Jason Farago informs us that van Dyck painted other images of Rosalia while he was in quarantine (he was in Palermo for six months): Apsley House in London, the Prado in Madrid, The Menil Collection in Houston, and the Museo de Arte de Ponce in Puerto Rico all have a van Dyck Rosalia; but Farago didn't mention one in Palermo's excellent Palazzo Abatellis museum, 'Santa Rosalia incoronata da Angeli' ("Santa Rosalia crowned by Angels"), and Jacqueline Alio, the Sicilian author I mentioned in two previous posts, wrote to me that there is still another one in the collection of the Kimball Art Museum in Fort Worth Texas. The Met's painting is part of the museum's big anniversary exhibition, 'Making the Met: 1870-2020,' which was set to debut tomorrow, the 30th of March. I'm very much looking forward to the exhibit when it opens.
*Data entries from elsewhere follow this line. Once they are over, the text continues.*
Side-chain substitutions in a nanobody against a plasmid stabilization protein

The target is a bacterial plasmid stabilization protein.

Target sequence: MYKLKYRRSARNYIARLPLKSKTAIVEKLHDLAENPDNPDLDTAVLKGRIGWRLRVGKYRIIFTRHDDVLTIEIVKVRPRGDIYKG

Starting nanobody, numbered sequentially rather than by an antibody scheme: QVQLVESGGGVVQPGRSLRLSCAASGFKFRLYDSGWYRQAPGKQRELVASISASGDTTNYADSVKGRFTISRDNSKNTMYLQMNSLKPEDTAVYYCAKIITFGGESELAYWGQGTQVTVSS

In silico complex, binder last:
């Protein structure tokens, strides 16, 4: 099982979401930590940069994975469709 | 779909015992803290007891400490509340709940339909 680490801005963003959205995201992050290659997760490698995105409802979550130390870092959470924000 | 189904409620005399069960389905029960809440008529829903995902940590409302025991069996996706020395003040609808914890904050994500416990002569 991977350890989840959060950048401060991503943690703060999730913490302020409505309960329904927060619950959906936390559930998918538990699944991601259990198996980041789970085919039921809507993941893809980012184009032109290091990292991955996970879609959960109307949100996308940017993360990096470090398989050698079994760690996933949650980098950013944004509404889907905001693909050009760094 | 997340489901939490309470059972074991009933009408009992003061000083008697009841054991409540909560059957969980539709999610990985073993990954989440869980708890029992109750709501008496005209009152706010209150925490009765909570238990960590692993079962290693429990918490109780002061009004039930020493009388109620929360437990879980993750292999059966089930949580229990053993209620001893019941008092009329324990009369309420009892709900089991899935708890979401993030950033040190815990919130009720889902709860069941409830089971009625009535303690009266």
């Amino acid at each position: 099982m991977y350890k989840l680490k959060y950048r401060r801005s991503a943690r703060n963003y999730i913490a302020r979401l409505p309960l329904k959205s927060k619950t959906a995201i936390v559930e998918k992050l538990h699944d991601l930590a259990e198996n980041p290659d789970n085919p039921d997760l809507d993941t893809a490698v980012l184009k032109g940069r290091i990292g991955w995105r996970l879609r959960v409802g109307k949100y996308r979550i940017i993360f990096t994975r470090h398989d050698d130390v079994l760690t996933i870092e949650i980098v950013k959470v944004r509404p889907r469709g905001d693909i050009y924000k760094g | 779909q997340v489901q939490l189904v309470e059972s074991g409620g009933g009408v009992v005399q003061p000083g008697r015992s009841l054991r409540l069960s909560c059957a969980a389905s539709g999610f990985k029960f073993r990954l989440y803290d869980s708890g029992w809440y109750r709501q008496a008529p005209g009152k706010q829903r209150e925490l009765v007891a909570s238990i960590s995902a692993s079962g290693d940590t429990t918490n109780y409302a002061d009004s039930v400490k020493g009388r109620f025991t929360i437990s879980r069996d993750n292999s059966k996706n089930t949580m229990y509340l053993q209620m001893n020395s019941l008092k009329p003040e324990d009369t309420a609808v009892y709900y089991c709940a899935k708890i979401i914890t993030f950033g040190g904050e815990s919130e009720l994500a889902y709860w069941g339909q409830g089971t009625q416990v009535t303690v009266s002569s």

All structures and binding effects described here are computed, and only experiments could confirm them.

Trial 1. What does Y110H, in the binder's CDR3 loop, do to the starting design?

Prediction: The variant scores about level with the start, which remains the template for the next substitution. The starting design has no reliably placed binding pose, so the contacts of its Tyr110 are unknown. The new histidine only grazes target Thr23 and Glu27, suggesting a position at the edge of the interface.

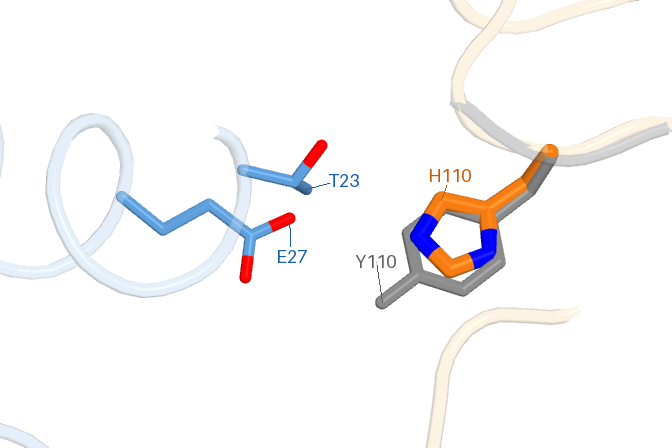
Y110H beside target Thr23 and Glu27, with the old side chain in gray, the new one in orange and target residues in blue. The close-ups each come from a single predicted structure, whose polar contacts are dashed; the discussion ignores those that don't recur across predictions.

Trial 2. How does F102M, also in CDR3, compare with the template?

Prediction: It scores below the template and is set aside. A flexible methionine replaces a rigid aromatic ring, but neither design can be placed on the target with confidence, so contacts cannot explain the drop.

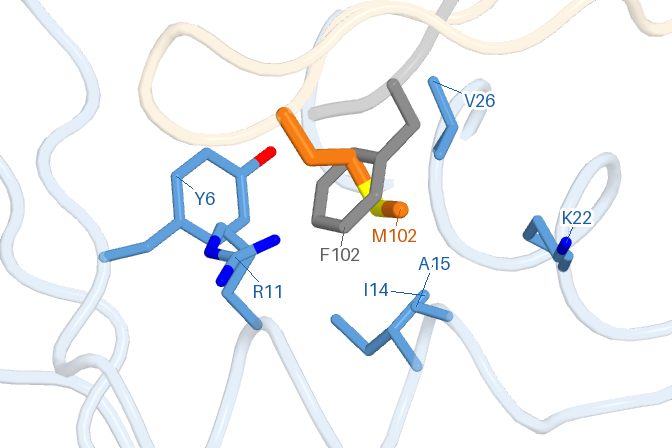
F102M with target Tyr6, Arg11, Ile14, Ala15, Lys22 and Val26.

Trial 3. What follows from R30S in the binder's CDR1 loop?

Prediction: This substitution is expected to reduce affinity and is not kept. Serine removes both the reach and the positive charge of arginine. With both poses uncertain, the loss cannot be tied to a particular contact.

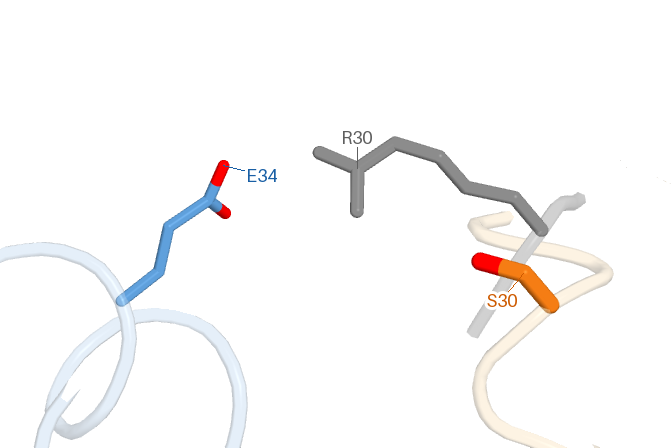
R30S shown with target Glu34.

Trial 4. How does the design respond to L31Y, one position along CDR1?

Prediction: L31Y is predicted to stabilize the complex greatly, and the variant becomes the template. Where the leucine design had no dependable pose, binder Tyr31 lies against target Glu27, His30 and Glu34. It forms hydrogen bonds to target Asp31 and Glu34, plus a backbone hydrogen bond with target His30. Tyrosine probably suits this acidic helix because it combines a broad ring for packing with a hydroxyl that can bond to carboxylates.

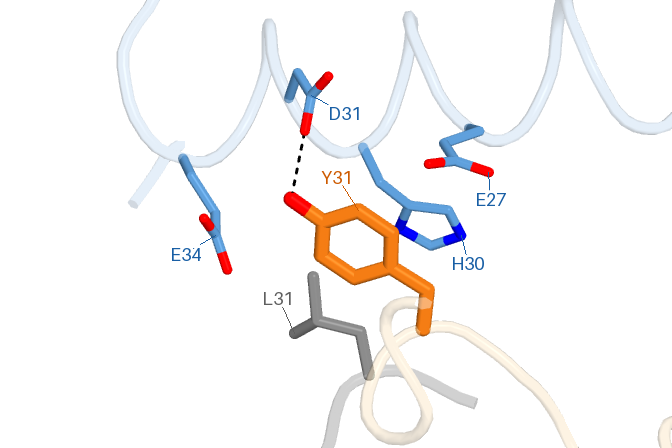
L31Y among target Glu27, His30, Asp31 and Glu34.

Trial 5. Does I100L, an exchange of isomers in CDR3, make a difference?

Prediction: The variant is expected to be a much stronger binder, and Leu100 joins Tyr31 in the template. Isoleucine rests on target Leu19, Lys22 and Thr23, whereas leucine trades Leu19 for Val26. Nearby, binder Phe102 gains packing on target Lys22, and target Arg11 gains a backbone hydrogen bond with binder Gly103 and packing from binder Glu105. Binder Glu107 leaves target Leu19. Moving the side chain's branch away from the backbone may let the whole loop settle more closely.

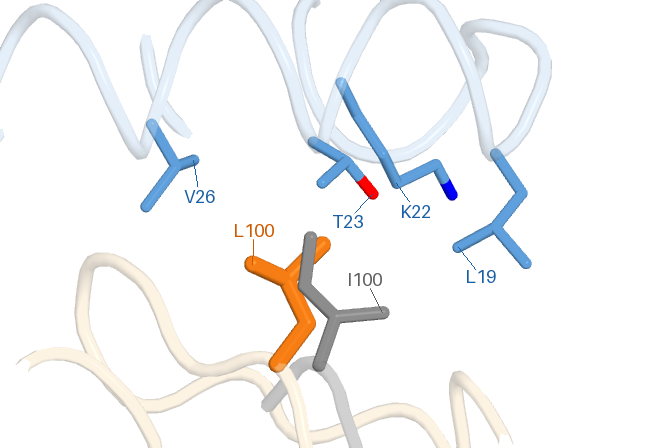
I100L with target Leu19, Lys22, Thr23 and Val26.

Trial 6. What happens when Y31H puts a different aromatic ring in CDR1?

It will not only open but it will be worthy of celebration. Sicily, too, will reopen, so I will now proceed to post without apology. After all, as Farago writes, "Plagues are random. They are merciless. They are, I'm now learning, most terrifying for their uncertain duration. Yet Rosalia, floating over Sicily like a hot-air balloon, promises that the horror of epidemic will lift eventually, and beauty will return."